At Regions, we remain committed to our long-standing strategic priorities of soundness, profitability, and growth. These priorities support our ability to generate consistent, sustainable, long-term performance. They're also the foundation underpinning our decade-long plus journey to transform our bank.
Over the last 10+ years, we have strengthened our soundness through enhancements to our interest rate risk, credit risk, and capital and liquidity management frameworks, while fortifying our operational and compliance practices to support growth.
We meaningfully improved our profitability through diversifying our revenue streams, focusing on appropriate risk adjusted returns and disciplined expense management. And over the last five years we have generated top quartile organic loan and deposit growth while continuing to make investments in talent, technology, products and services to further grow our business.

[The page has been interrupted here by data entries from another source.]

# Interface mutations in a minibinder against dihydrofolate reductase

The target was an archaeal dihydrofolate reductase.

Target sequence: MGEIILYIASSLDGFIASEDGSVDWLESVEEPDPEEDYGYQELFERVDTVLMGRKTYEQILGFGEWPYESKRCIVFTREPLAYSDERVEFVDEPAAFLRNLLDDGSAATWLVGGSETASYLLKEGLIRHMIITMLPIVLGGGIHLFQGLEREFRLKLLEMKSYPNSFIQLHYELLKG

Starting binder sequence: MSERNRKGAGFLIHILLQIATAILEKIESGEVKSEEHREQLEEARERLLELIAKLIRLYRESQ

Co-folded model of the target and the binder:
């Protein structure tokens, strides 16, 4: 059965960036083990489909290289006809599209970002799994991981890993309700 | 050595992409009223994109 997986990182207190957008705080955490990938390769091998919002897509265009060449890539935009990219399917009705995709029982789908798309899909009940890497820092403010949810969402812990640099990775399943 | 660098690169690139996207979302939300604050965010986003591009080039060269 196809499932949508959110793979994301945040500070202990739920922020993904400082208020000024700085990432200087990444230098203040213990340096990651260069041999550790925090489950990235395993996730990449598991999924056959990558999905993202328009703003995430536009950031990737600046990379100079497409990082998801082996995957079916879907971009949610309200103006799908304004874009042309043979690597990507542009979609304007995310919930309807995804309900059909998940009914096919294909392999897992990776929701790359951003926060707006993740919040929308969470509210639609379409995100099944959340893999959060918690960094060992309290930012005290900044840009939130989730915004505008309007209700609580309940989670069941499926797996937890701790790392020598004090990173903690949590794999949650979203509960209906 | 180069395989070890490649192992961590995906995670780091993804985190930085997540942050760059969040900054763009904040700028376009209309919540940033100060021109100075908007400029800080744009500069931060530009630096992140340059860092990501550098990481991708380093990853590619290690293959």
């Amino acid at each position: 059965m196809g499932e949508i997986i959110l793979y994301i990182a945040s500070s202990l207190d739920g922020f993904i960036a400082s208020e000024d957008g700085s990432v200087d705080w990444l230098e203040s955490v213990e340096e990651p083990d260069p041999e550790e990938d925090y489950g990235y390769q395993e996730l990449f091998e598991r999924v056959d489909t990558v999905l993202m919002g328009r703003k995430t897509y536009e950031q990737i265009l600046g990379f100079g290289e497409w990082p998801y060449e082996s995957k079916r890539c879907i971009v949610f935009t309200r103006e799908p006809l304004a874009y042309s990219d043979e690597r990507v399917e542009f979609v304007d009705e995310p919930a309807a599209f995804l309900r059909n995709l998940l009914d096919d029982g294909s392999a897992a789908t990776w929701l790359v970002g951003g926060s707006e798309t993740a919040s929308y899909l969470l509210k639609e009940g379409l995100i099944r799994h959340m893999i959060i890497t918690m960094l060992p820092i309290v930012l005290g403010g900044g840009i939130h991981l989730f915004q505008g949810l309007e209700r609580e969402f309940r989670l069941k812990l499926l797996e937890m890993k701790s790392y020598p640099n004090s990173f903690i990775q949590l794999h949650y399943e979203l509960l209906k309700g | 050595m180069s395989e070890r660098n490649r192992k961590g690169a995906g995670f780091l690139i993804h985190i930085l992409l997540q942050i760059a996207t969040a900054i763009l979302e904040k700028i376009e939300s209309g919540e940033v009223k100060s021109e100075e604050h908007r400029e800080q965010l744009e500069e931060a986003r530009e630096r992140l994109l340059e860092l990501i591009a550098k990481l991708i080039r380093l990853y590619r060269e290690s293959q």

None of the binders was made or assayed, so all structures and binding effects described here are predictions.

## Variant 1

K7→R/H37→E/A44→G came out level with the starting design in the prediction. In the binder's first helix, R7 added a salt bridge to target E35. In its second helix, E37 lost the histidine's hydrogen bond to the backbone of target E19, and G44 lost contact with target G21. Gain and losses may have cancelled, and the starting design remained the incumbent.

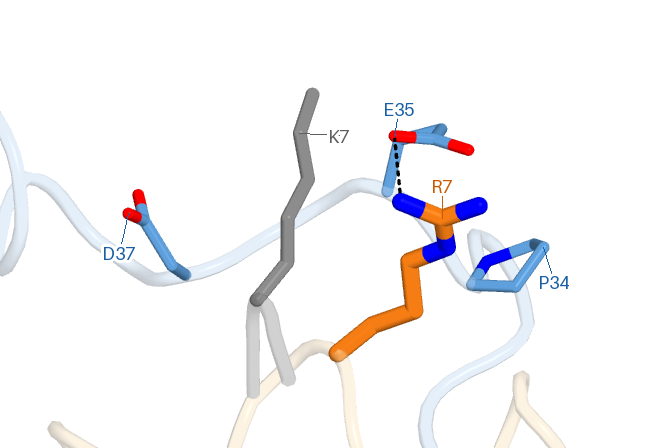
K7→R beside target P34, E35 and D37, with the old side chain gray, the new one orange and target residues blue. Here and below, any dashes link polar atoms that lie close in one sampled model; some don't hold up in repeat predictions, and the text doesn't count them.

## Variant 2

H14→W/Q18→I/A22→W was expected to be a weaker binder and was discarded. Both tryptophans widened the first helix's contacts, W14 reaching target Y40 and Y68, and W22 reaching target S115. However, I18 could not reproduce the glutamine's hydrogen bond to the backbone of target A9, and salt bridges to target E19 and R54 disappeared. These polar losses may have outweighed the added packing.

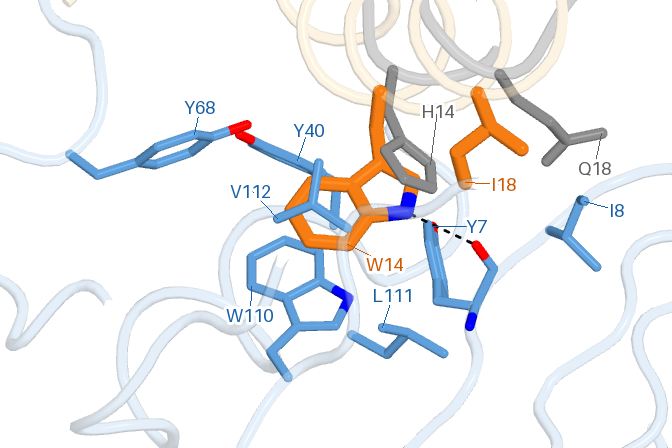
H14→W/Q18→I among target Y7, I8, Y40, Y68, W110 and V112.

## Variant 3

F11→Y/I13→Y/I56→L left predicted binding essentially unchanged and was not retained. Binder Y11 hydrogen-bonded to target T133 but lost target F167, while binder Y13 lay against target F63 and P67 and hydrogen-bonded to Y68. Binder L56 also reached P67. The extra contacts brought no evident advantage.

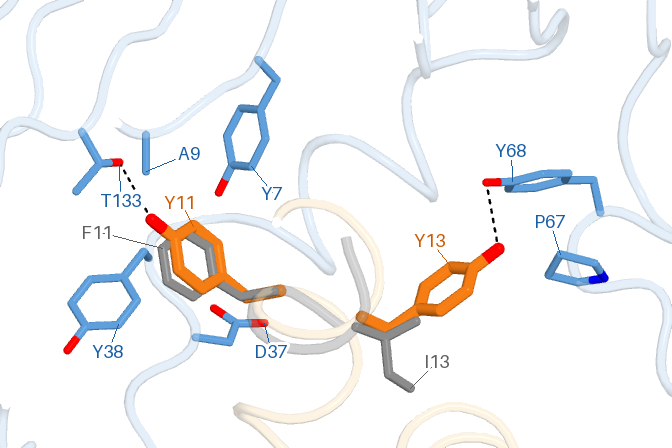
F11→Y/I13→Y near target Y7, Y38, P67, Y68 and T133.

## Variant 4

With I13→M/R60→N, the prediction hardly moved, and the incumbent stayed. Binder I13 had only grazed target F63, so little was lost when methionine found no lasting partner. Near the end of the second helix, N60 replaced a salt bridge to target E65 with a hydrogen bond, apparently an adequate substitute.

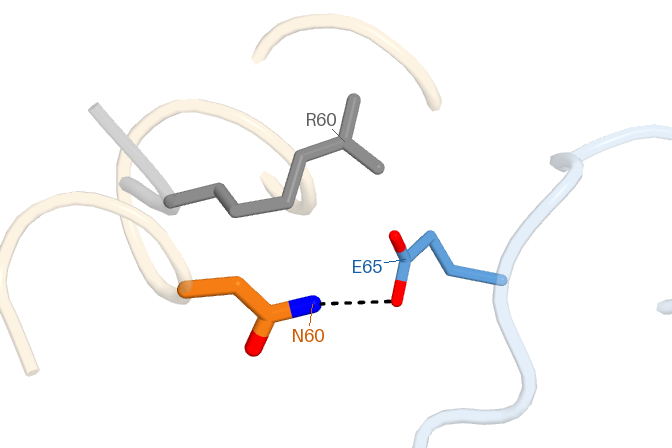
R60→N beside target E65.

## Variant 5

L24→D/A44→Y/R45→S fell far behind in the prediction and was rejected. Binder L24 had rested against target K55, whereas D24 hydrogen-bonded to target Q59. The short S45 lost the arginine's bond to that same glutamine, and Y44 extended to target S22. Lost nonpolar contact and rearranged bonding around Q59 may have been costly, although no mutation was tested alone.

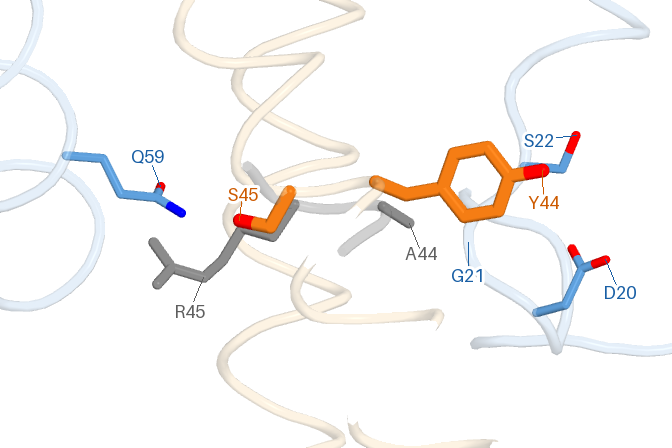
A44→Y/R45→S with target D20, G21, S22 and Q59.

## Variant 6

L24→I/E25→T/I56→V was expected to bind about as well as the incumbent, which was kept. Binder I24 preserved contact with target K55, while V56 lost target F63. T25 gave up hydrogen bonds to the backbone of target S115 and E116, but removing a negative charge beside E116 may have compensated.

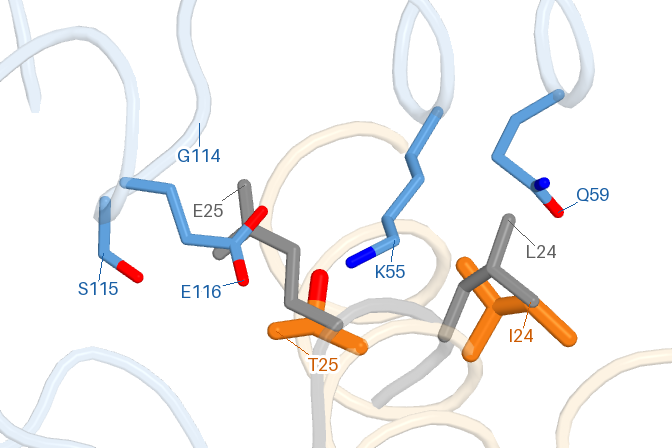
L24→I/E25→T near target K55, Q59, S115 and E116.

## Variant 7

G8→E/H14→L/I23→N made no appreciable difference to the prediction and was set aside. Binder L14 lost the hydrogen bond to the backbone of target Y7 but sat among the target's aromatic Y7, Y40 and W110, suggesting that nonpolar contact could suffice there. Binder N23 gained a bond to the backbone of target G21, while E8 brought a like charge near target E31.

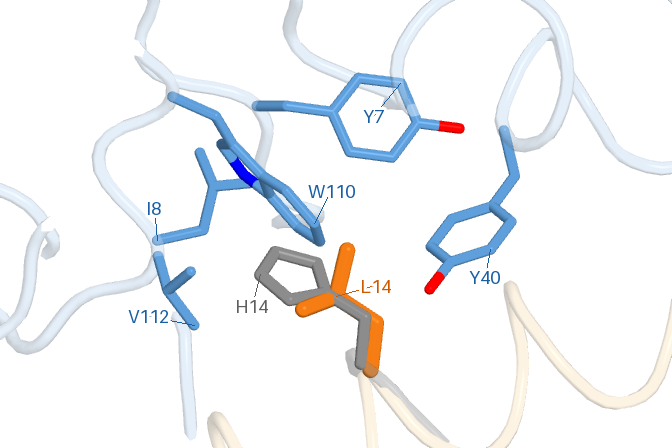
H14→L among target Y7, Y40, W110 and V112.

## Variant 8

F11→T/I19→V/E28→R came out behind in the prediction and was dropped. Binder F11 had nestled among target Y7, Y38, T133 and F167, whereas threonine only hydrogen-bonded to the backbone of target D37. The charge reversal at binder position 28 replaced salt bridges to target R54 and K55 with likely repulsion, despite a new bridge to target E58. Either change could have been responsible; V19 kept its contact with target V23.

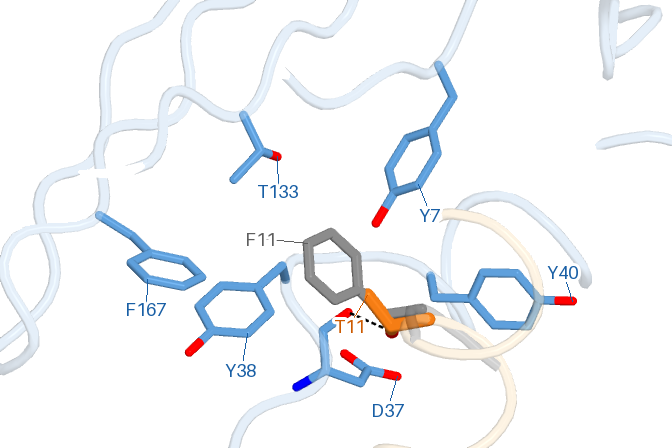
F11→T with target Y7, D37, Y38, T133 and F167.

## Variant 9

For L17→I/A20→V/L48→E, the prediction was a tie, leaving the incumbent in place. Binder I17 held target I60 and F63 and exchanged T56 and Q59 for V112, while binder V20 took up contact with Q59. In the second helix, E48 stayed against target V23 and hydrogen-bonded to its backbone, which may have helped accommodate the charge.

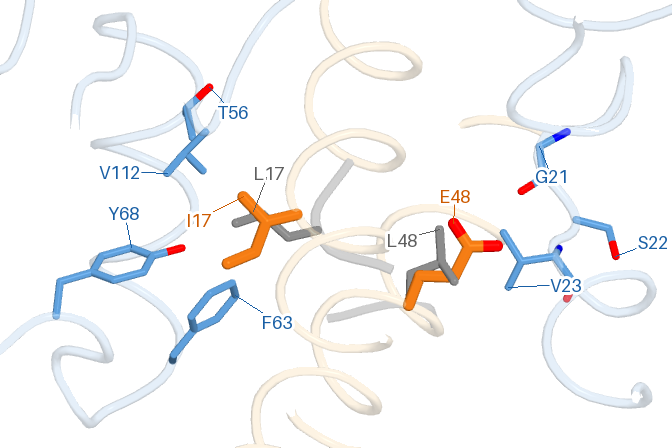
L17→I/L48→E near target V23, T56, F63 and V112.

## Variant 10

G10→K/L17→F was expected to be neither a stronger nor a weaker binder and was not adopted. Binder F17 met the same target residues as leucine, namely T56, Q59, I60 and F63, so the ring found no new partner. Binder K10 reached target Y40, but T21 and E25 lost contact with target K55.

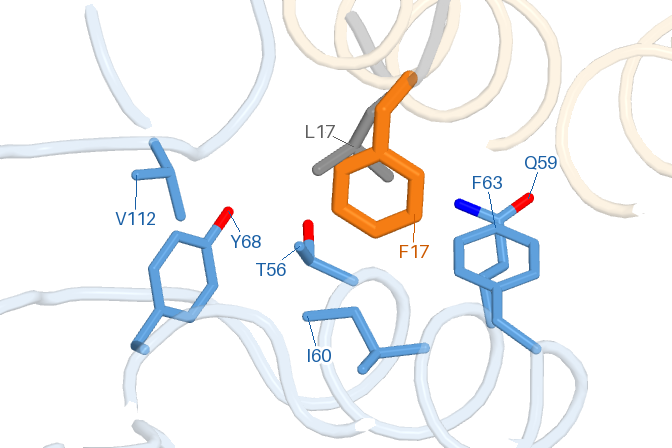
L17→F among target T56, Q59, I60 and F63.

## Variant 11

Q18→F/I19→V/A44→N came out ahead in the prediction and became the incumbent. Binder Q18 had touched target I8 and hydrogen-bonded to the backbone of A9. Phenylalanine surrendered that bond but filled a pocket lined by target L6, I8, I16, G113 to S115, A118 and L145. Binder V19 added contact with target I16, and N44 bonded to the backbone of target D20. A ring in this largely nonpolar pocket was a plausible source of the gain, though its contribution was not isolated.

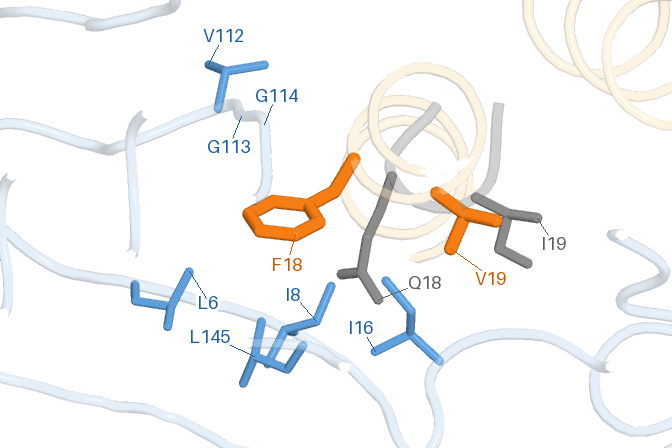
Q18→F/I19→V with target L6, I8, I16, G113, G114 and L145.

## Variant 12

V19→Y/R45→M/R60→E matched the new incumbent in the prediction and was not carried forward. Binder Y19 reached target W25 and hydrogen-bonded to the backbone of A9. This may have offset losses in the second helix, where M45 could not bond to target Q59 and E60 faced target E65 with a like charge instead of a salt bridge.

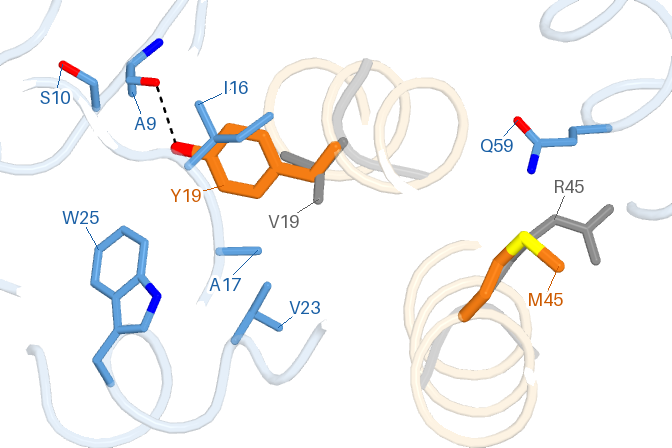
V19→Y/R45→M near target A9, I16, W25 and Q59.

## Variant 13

These efforts have contributed to significant improvement in our return on tangible common equity. In 2015, our return was in the bottom quartile. In each of the last four years, we delivered the highest return on tangible common equity among our peers. Additionally, we've generated top quartile earnings per share growth and over both a 5 and 10-year period.
Our de-risking efforts and best-in-class hedging program have contributed to a strong capital position. This is evident in the most recent CCAR stress test results, as our projected post-stress capital degradation was well below the peer median. And our pre-tax pre-provision income coverage of projected stress losses was the highest among our peers.

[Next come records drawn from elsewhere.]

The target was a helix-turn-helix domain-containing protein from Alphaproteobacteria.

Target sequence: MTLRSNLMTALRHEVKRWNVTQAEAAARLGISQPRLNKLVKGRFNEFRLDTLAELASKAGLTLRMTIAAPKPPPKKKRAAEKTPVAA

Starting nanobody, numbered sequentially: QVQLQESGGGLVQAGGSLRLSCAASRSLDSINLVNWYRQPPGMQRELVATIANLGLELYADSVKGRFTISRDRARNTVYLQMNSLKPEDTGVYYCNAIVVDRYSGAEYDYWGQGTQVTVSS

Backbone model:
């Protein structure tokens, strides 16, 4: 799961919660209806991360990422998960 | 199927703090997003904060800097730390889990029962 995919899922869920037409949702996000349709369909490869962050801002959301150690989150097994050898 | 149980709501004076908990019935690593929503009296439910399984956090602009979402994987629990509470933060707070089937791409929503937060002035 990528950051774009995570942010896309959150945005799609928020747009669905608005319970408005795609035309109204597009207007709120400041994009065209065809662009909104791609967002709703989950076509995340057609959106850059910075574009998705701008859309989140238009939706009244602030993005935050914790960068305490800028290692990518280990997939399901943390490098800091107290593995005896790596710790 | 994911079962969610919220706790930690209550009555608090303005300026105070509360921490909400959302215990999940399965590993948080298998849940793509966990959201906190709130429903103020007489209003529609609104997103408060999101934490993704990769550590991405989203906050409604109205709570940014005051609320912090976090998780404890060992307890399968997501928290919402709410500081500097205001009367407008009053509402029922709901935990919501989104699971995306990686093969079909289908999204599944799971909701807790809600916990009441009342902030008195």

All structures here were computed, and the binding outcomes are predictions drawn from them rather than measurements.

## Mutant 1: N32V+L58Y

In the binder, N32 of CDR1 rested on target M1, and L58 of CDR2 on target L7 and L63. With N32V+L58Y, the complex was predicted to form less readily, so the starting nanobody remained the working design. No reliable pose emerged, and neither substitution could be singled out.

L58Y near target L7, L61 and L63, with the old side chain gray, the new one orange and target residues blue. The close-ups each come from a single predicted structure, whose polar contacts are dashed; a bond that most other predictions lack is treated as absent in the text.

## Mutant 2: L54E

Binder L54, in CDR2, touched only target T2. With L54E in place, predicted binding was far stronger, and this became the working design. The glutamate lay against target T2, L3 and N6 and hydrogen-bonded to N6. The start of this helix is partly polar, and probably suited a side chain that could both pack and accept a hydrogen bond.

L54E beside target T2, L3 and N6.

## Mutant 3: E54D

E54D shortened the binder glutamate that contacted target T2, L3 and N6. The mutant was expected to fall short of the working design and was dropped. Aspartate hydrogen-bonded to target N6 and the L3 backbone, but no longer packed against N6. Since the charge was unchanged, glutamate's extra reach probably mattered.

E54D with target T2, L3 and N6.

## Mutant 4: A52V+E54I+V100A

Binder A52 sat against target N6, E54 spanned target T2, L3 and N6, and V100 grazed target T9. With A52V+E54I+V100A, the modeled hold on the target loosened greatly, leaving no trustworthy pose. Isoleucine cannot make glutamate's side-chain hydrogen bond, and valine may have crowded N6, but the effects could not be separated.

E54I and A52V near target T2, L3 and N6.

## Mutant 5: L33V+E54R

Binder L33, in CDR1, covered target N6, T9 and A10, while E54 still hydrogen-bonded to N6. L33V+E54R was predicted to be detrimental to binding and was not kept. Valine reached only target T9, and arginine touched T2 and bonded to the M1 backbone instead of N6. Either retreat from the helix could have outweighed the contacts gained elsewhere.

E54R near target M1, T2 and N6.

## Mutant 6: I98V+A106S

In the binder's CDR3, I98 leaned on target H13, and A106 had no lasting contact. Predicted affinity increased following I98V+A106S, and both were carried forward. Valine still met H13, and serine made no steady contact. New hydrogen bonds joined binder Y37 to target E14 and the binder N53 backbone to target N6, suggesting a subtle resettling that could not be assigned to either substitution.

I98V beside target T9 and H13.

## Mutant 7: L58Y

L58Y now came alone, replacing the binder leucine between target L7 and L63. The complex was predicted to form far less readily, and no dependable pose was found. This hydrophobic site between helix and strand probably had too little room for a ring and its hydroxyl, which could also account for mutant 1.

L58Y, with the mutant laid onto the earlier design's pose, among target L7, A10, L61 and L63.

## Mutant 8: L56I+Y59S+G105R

We believe our robust capital balances and strong organic capital generation position us well to perform across an array of potential economic conditions. Our enviable footprint provides us with both a low cost and granular core deposit base, as well as favorable growth opportunities from our high growth priority markets.
This benefit, coupled with our proven strategic plan and experienced team with a record of successful execution, leads us to feel good about our positioning for 2025 and beyond.
With respect to 2025, our outlook for unemployment has increased, and there is an expectation for a pronounced slowdown in GDP growth. But at present, our base case does not include a recession. Our clients remain optimistic that the economy will improve, but current conditions have created uncertainty, which has caused many of our clients to delay investments.
Importantly, we remain well positioned to generate consistent results and support our clients regardless of the market backdrop and economic conditions.
With that, I'll hand it over to David to provide some highlights regarding the quarter.